Market Conditions Improving for Builders and Buyers

By heather.carter@nafinc.com August 8, 2014

Confidence among homebuilders improved substantially from June to July, offering an indication that the housing market could possess some underlying strength.

Builder confidence sagged earlier this year, thanks primarily to winter weather conditions that hindered construction projects and hurt sales across the Midwest and Northeast. Even with purchase rates slumping again to begin the third quarter, the latest National Association of Home Builders/Wells Fargo Housing Market Index (HMI) eclipsed a rather noteworthy benchmark by climbing to a reading of 53 for July. Scores greater than 50 signal that there are more industry members expressing optimism about the current conditions than there are who are down on the market.

July represented the first month since January that the HMI registered a score of better than 50, and given the index's traditional reliability as a barometer for near-future market activity, the latest returns are promising. For much of 2014, inflated costs for building materials and permits, along with tight inventory in many areas of the U.S., have dampened the outlooks of builders regarding the housing industry as a whole. But the late spring and early summer have seen the job market continue to make progress, with the latest Employment Situation Summary for June revealing that the national unemployment rate fell to 6.1 percent - the lowest level in nearly six years.

"An improving job market goes hand in hand with a rise in builder confidence," said David Crowe, chief economist for the NAHB. "As employment increases and those with jobs feel more secure about their own economic situation, they are more likely to feel comfortable about buying a home."

Improving market conditions mean opportunities abound

Americans applied for fewer mortgages to begin July, according to a survey from the Mortgage Bankers Association, but prospective shoppers may be pleased to find that every component of the HMI was improved for July. Builders responded that sales conditions were better, while the index for future sales expectations was up, as well.
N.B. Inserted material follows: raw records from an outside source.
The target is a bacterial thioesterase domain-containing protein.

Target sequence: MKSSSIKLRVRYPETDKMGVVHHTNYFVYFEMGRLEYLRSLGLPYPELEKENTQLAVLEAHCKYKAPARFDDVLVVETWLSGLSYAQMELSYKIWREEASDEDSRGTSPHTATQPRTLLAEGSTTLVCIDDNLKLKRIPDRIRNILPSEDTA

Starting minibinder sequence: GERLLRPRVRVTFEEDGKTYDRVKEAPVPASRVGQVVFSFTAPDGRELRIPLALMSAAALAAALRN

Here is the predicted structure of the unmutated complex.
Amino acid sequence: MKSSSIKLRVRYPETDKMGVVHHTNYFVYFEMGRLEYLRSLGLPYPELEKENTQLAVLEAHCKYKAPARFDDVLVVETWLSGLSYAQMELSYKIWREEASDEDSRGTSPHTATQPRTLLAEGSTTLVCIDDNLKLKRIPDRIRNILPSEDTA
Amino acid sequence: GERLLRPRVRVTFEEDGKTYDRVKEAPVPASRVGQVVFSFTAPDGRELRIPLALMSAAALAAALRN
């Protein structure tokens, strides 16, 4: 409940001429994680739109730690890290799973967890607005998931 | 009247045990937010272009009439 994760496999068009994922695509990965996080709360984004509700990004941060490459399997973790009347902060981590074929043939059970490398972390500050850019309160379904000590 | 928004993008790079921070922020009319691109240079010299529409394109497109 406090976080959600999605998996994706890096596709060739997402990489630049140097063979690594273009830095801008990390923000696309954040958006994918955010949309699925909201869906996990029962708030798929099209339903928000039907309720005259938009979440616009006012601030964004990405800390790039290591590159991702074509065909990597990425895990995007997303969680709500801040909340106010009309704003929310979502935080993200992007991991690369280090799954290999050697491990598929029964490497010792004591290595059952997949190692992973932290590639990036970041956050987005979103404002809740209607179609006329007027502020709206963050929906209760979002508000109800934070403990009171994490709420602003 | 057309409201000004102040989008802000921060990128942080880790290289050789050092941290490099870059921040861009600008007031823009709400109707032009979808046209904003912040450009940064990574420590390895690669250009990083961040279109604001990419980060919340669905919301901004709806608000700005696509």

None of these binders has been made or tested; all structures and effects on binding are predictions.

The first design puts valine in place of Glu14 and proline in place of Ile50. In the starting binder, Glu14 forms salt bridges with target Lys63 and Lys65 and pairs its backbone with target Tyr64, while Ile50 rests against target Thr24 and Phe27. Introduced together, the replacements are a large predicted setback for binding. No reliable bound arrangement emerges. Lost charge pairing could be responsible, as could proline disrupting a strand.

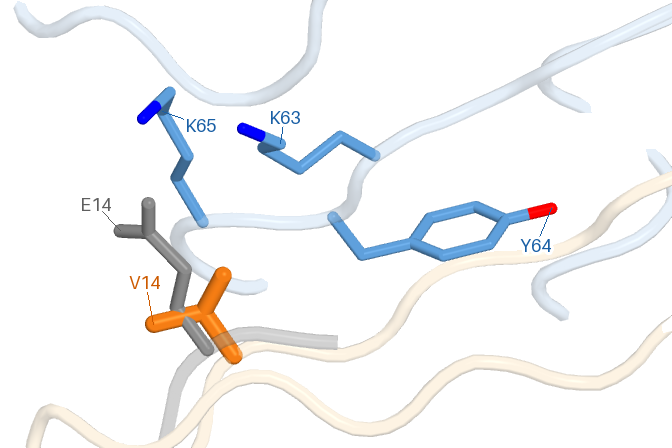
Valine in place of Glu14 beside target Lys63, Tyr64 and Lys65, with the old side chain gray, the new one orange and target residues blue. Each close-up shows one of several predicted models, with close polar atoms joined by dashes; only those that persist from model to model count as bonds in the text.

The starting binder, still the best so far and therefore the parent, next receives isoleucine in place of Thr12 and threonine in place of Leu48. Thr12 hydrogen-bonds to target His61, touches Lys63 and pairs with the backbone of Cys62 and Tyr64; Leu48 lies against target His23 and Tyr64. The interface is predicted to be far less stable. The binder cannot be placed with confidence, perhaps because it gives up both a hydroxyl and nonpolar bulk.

The gauge of prospective buyer traffic was the only index component lagging behind, but there's a hope that with the labor market improvements, consumer sentiment will also be improved.

"This is the first time that builder confidence has been above 50 since January and an important sign that it is strengthening as pent-up demand brings more buyers into the marketplace," said Kevin Kelly, chairman of the NAHB.

The next step, of course, is for that demand to manifest itself in the form of more buying activity.